Stored data:

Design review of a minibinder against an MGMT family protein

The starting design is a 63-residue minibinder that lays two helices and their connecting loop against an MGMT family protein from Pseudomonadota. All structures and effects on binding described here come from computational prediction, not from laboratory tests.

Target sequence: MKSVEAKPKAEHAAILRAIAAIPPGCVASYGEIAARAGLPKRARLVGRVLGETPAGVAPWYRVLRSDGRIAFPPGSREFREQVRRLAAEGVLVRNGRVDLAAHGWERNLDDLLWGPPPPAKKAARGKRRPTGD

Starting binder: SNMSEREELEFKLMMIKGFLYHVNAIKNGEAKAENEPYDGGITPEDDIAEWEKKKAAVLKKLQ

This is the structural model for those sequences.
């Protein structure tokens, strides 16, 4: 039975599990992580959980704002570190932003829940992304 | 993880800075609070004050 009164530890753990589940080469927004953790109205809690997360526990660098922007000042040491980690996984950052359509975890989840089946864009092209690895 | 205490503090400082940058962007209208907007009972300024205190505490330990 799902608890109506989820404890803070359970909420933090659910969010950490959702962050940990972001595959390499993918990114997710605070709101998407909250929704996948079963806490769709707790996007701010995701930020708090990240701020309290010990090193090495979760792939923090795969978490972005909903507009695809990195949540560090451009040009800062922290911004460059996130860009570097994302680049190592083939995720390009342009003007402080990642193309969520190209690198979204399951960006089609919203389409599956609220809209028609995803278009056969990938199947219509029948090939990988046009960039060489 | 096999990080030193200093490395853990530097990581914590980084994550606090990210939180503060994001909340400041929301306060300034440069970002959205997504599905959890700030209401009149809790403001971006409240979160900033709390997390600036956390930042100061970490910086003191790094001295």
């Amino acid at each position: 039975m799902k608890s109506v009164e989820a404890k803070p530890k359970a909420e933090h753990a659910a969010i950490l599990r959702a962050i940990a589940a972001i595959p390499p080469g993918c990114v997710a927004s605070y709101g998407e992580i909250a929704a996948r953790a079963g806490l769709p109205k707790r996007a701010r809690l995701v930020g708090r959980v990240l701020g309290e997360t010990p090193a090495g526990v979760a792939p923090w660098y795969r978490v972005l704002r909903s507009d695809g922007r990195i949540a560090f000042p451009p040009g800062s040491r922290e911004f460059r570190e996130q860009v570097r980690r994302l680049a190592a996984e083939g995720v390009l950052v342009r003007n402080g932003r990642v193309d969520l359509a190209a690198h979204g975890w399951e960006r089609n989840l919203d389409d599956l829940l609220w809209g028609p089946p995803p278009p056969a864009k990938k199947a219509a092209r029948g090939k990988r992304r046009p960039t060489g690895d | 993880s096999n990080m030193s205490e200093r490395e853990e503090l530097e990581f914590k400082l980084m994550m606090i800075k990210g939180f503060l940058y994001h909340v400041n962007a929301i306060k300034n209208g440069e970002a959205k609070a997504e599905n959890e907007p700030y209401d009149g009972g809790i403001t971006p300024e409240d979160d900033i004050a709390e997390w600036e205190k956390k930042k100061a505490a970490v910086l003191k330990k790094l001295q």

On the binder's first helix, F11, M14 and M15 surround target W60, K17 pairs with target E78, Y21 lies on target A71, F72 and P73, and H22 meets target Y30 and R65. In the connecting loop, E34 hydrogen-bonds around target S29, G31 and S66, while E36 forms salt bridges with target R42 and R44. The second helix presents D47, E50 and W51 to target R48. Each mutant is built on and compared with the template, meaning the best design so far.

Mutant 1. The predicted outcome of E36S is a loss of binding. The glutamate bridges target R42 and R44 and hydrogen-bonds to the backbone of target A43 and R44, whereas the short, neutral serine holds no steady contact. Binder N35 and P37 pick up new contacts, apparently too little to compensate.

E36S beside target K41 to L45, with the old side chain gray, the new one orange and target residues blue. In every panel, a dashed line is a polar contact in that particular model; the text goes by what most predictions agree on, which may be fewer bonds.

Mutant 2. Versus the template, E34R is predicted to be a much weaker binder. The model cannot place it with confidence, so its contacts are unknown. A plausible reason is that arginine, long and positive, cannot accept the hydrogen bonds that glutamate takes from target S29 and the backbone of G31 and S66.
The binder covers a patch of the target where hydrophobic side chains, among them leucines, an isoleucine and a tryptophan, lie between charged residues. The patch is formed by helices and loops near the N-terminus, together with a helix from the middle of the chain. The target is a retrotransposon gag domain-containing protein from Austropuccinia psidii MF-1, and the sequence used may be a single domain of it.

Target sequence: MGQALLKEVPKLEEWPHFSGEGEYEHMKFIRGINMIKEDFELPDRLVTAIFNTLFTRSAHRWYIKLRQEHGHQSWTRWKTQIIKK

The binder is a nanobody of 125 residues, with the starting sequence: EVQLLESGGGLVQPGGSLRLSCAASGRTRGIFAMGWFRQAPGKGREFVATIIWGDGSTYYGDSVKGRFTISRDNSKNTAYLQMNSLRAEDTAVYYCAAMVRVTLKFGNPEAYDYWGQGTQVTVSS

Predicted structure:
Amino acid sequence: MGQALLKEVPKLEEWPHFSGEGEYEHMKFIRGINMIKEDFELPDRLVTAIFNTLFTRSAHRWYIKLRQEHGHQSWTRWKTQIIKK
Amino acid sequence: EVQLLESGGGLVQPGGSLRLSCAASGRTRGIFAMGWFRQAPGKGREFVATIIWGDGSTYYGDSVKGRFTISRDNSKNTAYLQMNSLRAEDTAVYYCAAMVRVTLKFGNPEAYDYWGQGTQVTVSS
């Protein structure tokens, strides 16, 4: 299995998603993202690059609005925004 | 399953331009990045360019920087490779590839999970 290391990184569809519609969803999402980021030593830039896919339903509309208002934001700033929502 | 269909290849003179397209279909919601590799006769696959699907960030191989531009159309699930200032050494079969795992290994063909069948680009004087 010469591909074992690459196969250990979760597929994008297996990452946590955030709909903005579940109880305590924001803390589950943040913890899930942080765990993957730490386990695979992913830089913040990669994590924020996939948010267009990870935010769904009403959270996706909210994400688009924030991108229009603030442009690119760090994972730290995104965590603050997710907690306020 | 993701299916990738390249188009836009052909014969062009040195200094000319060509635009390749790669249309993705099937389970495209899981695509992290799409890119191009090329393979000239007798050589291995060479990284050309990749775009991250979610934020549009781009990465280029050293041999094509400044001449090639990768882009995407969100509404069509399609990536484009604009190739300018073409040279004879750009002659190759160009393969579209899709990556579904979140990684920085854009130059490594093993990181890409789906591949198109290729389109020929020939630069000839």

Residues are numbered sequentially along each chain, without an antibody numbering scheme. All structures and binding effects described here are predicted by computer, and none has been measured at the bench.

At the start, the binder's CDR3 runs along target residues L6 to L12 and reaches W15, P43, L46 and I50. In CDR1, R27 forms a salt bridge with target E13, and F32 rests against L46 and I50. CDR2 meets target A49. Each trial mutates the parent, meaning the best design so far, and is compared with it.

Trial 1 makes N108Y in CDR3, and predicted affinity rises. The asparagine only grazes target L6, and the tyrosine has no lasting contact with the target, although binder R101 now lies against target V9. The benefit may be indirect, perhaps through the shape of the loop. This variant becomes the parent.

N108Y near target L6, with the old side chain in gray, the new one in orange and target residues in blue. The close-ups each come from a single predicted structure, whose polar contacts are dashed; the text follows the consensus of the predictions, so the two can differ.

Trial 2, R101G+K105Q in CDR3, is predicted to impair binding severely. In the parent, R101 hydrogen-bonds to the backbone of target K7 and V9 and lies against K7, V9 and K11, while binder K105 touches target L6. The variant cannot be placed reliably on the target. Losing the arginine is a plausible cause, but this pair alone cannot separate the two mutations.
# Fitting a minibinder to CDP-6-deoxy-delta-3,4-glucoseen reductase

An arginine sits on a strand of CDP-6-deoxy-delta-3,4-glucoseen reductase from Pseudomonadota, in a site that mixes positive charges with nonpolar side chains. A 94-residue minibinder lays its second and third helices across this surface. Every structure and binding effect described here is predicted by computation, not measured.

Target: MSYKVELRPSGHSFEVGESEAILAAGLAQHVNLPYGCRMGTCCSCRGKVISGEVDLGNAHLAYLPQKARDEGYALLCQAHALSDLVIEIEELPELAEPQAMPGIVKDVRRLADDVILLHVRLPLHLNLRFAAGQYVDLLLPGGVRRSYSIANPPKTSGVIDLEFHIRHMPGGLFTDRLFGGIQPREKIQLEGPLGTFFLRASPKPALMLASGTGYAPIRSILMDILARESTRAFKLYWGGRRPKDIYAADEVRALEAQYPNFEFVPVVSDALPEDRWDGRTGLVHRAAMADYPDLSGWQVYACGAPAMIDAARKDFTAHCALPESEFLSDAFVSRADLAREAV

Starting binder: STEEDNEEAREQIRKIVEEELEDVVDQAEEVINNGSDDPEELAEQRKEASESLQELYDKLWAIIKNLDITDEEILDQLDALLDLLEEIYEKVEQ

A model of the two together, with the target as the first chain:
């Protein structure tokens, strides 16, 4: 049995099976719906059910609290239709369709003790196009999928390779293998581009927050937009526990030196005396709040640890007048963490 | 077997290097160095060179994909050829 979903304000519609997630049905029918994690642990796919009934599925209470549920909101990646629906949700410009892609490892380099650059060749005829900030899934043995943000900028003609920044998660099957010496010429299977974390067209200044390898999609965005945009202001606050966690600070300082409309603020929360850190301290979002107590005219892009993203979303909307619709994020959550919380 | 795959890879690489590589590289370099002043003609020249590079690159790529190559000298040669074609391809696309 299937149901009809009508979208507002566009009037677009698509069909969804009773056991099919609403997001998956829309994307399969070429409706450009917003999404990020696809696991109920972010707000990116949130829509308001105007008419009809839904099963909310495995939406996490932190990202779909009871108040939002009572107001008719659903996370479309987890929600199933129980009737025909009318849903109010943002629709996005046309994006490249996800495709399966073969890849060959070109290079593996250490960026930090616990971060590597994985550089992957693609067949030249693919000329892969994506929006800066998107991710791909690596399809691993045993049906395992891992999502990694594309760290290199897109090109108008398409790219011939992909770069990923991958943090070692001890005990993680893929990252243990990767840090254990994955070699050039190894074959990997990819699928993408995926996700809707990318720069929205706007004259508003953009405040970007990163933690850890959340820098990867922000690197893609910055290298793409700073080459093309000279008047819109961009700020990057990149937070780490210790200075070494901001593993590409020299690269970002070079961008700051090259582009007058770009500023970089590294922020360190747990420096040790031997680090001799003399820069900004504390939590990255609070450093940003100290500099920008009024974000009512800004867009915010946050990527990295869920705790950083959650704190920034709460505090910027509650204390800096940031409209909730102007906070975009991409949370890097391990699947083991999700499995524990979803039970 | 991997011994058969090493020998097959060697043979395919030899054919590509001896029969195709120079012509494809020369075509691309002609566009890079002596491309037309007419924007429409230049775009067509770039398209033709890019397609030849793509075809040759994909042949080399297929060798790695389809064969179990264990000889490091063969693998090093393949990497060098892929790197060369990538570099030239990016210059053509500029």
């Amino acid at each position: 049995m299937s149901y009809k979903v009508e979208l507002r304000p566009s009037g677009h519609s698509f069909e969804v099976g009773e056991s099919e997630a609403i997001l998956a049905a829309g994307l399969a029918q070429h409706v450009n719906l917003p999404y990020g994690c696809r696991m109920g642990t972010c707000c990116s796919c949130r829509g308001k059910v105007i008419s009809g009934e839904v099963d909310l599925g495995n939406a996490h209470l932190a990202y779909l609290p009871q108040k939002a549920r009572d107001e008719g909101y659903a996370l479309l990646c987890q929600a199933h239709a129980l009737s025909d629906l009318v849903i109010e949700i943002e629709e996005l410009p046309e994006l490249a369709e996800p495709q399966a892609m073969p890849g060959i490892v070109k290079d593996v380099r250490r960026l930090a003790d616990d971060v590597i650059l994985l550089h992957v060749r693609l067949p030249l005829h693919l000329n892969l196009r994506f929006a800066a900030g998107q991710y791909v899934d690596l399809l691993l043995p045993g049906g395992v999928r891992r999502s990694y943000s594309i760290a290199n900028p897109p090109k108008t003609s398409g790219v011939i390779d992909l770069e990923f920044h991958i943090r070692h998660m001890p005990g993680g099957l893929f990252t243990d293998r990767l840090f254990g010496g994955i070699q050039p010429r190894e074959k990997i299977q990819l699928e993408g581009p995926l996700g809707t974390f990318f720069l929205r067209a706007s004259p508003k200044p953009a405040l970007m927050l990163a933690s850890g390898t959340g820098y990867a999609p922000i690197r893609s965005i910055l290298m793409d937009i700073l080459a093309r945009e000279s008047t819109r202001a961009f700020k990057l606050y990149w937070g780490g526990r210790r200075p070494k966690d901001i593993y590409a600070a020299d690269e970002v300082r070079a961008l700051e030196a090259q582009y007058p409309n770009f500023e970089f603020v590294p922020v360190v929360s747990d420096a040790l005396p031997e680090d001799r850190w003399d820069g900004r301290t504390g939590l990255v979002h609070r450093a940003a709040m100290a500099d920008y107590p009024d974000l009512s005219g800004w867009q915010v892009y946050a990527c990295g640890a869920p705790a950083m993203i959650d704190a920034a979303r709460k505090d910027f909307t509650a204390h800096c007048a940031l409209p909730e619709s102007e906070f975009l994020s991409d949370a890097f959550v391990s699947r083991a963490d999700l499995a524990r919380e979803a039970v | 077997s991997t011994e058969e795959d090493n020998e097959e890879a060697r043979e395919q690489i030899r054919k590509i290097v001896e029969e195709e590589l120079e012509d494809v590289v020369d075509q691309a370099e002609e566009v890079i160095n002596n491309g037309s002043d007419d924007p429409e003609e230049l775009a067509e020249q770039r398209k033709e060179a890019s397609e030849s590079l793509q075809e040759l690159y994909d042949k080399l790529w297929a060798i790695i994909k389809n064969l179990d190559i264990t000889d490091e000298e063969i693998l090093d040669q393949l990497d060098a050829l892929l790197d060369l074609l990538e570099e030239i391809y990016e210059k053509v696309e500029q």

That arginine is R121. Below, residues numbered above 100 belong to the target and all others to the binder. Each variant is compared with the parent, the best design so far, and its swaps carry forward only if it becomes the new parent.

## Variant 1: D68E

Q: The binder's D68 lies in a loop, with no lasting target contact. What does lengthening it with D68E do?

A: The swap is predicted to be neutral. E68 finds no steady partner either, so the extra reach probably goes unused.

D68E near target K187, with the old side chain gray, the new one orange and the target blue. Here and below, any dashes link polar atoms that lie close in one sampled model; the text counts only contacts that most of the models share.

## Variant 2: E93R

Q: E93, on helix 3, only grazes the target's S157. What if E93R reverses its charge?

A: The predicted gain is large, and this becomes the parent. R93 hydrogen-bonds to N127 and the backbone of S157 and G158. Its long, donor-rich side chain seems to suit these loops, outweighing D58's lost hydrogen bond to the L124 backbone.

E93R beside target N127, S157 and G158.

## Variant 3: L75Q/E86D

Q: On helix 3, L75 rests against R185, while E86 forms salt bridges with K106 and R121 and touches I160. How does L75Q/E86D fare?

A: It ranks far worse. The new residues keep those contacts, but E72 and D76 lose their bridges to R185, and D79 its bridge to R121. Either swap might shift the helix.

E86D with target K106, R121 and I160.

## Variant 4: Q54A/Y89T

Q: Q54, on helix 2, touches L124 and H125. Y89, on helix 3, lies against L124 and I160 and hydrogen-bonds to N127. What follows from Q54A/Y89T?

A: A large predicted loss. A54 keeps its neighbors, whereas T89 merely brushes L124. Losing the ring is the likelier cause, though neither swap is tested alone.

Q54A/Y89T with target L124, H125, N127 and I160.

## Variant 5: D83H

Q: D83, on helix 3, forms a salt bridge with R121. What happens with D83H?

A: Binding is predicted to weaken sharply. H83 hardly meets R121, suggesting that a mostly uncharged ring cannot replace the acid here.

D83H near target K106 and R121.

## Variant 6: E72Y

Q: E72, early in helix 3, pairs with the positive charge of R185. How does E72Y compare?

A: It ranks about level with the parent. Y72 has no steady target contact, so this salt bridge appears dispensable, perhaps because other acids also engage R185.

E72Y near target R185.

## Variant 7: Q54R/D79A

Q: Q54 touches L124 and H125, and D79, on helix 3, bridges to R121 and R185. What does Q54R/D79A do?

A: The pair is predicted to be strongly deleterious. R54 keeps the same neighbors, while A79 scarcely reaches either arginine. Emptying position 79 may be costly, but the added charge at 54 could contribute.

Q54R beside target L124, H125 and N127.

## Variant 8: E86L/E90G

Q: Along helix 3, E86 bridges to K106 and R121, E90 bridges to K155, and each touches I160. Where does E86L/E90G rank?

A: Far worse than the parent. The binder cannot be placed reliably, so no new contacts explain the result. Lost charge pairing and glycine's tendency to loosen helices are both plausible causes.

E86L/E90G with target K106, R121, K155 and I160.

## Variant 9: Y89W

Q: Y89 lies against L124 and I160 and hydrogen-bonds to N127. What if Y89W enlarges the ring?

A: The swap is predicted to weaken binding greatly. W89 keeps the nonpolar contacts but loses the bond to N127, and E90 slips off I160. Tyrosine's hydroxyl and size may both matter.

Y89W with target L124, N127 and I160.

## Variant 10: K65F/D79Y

▶ [WHAT YOU HAVE TO DO] Beginning at the line above with "# Fitting a" and finishing at the line with "A model of the", return each line exactly and return nothing else.

▶ [RESPONSE]
# Fitting a minibinder to CDP-6-deoxy-delta-3,4-glucoseen reductase

An arginine sits on a strand of CDP-6-deoxy-delta-3,4-glucoseen reductase from Pseudomonadota, in a site that mixes positive charges with nonpolar side chains. A 94-residue minibinder lays its second and third helices across this surface. Every structure and binding effect described here is predicted by computation, not measured.

Target: MSYKVELRPSGHSFEVGESEAILAAGLAQHVNLPYGCRMGTCCSCRGKVISGEVDLGNAHLAYLPQKARDEGYALLCQAHALSDLVIEIEELPELAEPQAMPGIVKDVRRLADDVILLHVRLPLHLNLRFAAGQYVDLLLPGGVRRSYSIANPPKTSGVIDLEFHIRHMPGGLFTDRLFGGIQPREKIQLEGPLGTFFLRASPKPALMLASGTGYAPIRSILMDILARESTRAFKLYWGGRRPKDIYAADEVRALEAQYPNFEFVPVVSDALPEDRWDGRTGLVHRAAMADYPDLSGWQVYACGAPAMIDAARKDFTAHCALPESEFLSDAFVSRADLAREAV

Starting binder: STEEDNEEAREQIRKIVEEELEDVVDQAEEVINNGSDDPEELAEQRKEASESLQELYDKLWAIIKNLDITDEEILDQLDALLDLLEEIYEKVEQ

A model of the two together, with the target as the first chain:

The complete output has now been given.